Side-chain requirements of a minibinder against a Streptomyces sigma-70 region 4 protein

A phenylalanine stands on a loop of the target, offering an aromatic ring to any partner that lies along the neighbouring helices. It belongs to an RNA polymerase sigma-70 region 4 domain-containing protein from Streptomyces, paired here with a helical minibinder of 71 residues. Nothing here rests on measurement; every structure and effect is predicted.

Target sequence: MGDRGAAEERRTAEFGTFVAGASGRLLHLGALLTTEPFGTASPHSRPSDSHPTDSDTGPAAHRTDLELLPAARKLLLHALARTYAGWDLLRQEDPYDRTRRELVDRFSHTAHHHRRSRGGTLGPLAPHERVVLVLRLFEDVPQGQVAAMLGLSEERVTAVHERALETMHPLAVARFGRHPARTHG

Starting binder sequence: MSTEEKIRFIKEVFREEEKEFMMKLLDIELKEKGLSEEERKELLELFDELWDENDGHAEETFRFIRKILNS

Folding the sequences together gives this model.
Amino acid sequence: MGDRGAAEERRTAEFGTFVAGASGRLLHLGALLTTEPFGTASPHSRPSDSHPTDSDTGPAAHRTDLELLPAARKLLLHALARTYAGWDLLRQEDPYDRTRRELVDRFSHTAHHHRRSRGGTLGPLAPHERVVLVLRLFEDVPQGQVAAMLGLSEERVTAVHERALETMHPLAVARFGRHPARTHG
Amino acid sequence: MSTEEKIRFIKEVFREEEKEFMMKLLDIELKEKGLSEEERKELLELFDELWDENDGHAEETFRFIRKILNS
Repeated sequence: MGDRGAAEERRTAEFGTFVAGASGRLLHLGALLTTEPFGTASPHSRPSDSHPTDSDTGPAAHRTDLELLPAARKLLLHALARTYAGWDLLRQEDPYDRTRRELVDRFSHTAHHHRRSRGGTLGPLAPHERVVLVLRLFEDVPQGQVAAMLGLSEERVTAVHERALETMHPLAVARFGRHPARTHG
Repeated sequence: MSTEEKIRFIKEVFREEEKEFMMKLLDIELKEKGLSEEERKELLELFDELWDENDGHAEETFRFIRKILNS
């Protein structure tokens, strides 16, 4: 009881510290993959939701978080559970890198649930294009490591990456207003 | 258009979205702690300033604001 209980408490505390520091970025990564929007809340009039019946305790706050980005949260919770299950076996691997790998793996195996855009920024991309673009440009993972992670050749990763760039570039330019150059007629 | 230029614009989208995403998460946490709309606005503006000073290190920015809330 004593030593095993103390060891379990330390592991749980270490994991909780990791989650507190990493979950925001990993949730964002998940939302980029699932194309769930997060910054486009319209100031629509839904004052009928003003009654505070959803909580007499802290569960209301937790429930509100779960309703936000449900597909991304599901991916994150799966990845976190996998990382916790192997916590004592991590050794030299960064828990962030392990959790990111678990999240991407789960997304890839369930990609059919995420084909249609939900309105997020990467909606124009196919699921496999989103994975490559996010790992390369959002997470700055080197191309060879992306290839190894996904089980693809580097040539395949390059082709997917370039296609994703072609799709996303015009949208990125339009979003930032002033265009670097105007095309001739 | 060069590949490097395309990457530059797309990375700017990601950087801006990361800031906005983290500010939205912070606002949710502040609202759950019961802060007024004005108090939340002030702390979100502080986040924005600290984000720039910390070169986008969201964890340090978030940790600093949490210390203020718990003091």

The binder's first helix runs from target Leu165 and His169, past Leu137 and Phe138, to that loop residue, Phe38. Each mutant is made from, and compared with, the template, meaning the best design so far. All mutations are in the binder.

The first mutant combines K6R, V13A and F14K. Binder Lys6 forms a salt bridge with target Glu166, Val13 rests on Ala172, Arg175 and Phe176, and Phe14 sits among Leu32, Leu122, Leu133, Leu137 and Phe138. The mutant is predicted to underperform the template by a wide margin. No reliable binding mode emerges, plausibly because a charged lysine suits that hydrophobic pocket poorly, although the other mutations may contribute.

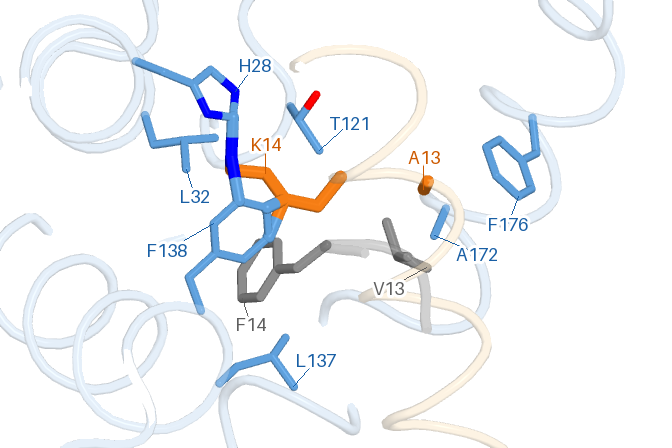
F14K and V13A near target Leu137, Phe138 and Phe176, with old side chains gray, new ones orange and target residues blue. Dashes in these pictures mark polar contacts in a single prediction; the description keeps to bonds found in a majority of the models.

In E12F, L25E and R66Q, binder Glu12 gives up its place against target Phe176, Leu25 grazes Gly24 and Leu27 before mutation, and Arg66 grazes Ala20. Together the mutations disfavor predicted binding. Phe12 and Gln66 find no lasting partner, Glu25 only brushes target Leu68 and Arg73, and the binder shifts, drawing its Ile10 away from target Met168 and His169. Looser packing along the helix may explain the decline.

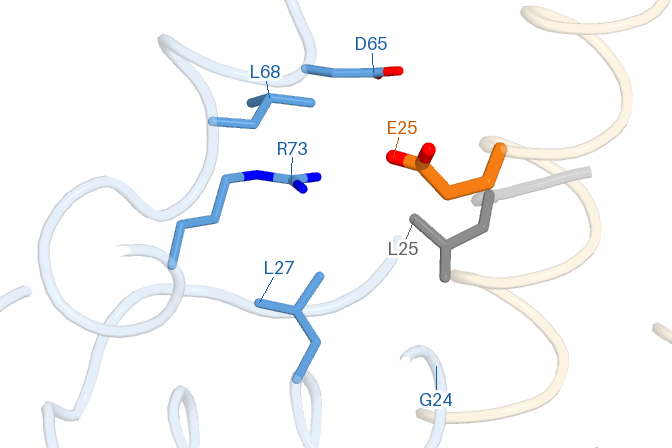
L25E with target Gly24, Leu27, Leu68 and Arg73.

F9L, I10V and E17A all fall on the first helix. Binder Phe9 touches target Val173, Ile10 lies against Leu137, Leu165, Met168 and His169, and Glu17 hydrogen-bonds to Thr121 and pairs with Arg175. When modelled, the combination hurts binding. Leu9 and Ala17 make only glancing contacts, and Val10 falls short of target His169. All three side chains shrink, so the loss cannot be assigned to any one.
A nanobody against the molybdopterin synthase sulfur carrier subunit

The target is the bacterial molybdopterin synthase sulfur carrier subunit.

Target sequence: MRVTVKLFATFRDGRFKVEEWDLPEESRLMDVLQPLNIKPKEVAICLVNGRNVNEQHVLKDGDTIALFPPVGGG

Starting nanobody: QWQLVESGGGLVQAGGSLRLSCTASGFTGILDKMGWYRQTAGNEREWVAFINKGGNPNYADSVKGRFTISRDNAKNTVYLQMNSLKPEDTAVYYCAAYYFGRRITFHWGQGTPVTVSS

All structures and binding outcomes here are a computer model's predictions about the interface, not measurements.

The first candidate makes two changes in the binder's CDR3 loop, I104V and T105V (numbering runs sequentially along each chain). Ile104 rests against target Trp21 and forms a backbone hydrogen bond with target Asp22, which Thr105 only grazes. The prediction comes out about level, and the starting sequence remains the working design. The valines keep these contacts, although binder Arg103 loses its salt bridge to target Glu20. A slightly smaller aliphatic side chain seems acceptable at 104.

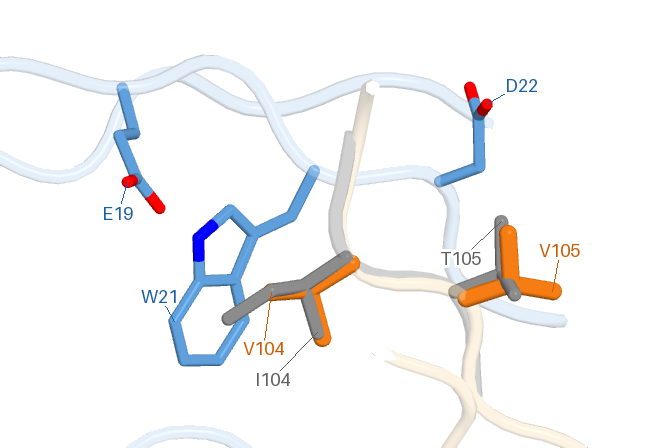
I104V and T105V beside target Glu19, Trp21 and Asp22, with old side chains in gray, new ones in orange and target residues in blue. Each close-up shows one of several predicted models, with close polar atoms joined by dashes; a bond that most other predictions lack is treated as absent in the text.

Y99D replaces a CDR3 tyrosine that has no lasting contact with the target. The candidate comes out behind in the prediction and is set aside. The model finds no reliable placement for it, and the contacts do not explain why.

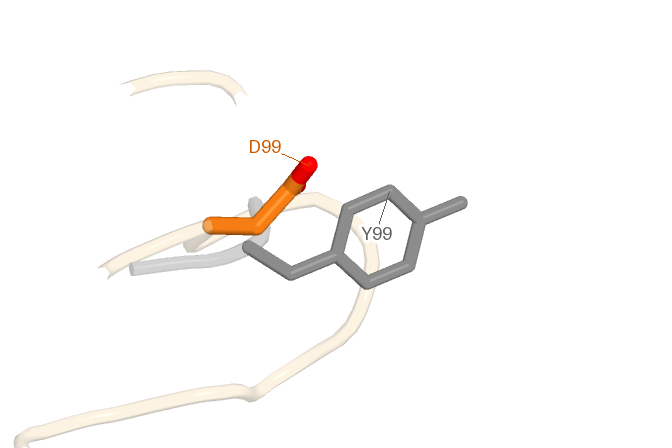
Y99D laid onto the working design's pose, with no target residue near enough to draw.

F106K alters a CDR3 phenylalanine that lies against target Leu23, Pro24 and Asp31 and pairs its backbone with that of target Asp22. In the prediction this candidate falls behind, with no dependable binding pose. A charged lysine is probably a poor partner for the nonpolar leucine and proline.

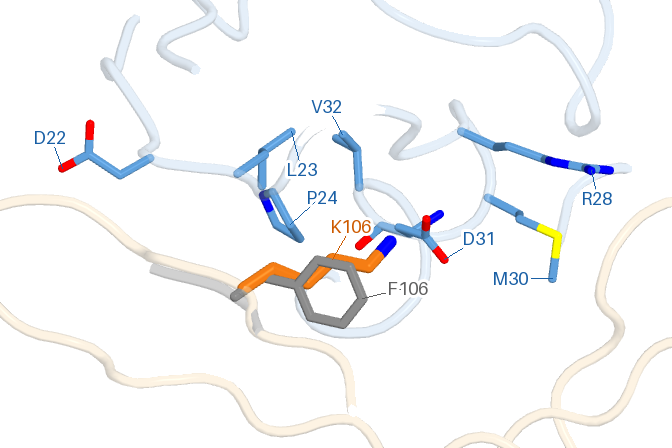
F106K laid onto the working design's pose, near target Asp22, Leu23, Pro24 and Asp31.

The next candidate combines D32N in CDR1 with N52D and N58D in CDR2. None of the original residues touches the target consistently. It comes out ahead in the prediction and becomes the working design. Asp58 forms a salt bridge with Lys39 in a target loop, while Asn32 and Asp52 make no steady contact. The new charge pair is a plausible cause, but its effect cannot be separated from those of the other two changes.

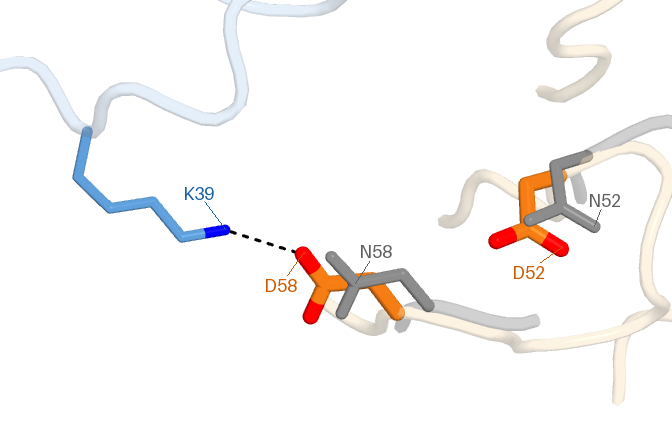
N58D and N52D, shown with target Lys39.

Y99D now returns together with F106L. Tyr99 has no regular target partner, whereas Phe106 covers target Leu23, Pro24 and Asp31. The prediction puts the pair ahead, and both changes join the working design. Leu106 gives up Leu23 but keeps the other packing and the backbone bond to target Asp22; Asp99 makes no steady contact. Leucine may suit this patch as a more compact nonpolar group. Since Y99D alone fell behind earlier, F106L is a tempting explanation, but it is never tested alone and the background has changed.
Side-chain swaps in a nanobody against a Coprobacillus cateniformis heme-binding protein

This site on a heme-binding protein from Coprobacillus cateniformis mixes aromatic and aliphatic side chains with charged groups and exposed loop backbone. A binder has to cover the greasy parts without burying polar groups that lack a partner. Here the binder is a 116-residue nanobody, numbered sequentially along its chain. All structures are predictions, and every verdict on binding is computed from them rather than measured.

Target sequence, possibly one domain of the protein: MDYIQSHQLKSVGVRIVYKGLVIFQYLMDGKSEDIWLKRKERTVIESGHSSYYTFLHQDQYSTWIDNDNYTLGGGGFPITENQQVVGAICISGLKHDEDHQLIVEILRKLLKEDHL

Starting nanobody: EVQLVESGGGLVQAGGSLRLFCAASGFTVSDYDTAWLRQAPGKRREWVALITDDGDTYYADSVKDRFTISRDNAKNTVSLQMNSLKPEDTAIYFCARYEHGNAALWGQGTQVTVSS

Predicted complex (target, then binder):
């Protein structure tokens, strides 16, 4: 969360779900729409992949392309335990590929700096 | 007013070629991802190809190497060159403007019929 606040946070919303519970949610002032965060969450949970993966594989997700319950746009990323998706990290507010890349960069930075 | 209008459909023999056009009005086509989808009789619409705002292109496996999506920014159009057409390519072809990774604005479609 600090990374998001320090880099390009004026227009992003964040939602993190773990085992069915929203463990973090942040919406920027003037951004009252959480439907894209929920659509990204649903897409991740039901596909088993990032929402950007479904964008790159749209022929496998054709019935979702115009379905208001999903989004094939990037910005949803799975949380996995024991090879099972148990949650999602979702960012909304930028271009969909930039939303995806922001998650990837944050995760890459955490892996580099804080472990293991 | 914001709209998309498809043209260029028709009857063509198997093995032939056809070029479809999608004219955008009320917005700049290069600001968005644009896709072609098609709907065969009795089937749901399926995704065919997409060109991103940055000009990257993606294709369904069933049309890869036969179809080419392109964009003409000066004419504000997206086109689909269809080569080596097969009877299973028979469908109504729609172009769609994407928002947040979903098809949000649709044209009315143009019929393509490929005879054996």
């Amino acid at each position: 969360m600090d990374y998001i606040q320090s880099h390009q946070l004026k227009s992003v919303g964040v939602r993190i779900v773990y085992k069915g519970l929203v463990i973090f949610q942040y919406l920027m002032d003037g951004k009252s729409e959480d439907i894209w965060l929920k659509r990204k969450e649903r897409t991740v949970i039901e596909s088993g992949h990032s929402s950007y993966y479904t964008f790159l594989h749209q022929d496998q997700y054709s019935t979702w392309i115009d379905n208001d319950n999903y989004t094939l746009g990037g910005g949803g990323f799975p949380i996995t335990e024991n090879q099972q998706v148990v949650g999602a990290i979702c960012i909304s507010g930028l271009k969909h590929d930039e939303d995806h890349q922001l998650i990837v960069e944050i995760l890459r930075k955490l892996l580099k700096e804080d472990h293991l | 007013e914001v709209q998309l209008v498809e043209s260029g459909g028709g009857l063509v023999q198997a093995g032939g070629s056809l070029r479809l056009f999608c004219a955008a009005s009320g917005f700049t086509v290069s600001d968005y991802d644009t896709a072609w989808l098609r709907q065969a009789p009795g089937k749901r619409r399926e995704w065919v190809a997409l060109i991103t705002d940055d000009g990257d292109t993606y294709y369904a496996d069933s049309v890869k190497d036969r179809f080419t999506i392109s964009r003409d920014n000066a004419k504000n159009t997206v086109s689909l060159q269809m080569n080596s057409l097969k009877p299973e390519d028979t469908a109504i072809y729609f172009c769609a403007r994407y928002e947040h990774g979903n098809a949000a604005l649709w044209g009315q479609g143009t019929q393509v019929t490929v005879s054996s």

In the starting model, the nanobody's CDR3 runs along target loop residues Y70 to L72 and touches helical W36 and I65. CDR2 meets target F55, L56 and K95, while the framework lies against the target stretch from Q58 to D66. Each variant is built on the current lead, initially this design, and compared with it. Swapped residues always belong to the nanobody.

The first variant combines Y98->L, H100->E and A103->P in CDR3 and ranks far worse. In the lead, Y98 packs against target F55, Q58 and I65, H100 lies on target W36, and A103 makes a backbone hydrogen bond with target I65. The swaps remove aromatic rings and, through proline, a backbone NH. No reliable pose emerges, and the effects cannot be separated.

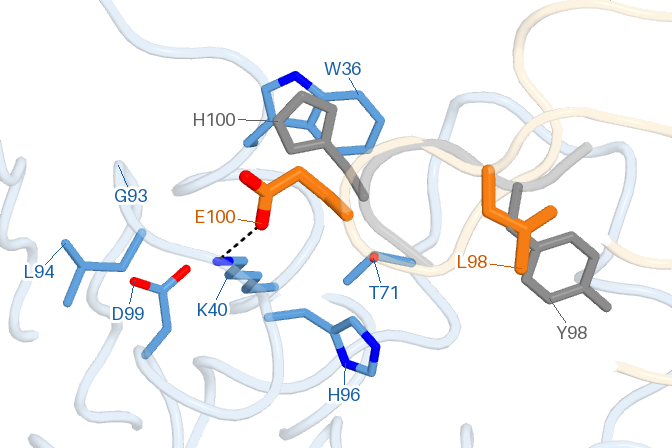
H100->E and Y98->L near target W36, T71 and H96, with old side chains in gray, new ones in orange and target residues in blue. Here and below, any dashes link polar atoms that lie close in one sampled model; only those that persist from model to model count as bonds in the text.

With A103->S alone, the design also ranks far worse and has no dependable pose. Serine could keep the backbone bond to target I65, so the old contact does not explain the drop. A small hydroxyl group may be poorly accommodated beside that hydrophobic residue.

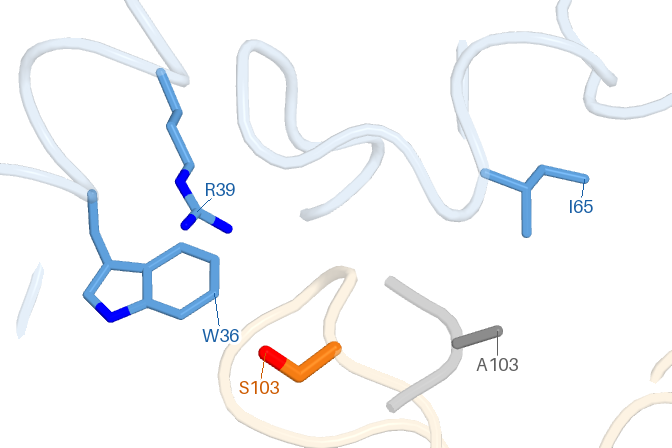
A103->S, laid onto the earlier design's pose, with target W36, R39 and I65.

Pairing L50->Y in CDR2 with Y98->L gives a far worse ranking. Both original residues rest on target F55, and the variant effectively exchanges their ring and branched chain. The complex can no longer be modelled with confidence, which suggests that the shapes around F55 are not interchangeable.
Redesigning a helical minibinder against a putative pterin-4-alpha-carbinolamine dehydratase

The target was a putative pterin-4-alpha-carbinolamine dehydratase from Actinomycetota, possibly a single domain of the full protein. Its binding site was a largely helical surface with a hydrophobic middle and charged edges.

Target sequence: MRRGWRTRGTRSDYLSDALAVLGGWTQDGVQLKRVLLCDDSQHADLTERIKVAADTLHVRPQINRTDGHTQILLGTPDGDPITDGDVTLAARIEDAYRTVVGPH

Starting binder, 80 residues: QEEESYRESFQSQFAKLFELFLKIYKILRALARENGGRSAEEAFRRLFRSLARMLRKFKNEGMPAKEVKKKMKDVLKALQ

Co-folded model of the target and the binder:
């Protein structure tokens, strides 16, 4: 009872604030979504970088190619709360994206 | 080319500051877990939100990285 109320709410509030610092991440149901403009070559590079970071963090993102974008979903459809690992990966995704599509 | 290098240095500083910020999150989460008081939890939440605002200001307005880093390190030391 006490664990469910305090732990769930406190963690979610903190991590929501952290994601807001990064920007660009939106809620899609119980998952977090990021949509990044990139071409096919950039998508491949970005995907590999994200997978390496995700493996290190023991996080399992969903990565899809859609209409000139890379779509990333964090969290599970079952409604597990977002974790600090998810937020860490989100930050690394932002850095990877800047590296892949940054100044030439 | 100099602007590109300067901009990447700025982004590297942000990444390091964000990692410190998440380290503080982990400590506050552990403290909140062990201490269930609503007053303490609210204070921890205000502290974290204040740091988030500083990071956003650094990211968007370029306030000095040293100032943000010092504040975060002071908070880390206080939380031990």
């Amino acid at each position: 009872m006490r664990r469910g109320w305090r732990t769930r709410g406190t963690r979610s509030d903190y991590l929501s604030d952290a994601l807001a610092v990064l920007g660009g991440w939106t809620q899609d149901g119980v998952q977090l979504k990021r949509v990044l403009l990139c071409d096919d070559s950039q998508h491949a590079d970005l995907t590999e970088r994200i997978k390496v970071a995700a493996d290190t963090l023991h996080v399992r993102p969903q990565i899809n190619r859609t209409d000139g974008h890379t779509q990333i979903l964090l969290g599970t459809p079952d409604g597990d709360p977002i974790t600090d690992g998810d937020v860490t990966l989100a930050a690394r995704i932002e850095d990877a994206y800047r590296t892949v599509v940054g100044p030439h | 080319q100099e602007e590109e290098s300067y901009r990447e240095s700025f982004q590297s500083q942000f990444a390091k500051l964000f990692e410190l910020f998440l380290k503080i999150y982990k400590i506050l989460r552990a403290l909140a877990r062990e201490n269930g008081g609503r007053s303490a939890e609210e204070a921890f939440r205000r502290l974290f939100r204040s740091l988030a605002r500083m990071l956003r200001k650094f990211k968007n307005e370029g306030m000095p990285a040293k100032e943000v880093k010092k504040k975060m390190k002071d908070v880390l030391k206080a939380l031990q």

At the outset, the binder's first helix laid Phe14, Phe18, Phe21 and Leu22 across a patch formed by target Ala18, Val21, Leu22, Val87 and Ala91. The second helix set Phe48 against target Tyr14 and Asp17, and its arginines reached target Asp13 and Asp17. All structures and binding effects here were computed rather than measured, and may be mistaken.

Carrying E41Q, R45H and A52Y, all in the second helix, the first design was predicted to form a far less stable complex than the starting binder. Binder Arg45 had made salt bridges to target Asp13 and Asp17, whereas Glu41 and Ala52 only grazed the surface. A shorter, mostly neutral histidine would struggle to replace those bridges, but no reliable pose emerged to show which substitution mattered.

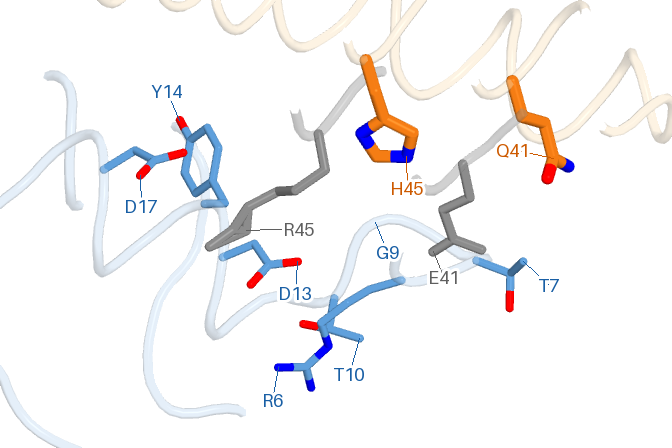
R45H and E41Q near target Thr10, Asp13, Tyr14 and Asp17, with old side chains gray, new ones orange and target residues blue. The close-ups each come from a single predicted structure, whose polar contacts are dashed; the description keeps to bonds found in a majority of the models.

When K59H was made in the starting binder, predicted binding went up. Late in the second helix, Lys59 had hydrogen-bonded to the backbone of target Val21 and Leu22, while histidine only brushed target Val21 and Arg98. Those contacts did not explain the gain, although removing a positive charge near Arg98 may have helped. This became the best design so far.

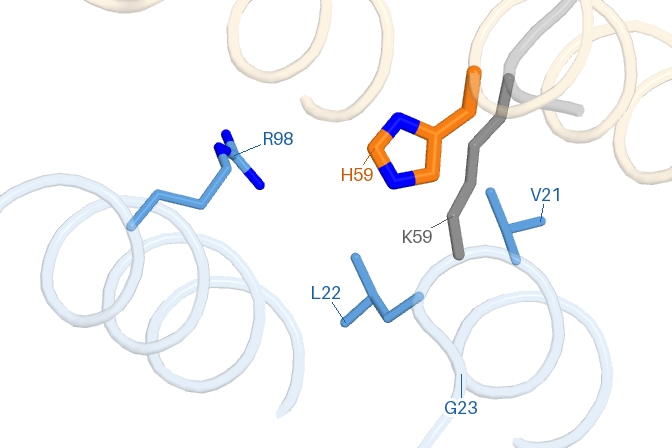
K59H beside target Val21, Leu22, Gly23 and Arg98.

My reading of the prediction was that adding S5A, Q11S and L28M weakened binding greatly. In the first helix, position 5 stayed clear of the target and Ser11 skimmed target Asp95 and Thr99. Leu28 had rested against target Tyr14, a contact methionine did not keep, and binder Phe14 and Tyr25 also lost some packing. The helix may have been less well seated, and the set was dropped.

########################################

**Exercise instructions**
Find every line in the records that uses the string "beside", then copy it.

**Completed task**
I104V and T105V beside target Glu19, Trp21 and Asp22, with old side chains in gray, new ones in orange and target residues in blue. Each close-up shows one of several predicted models, with close polar atoms joined by dashes; a bond that most other predictions lack is treated as absent in the text.
With A103->S alone, the design also ranks far worse and has no dependable pose. Serine could keep the backbone bond to target I65, so the old contact does not explain the drop. A small hydroxyl group may be poorly accommodated beside that hydrophobic residue.
K59H beside target Val21, Leu22, Gly23 and Arg98.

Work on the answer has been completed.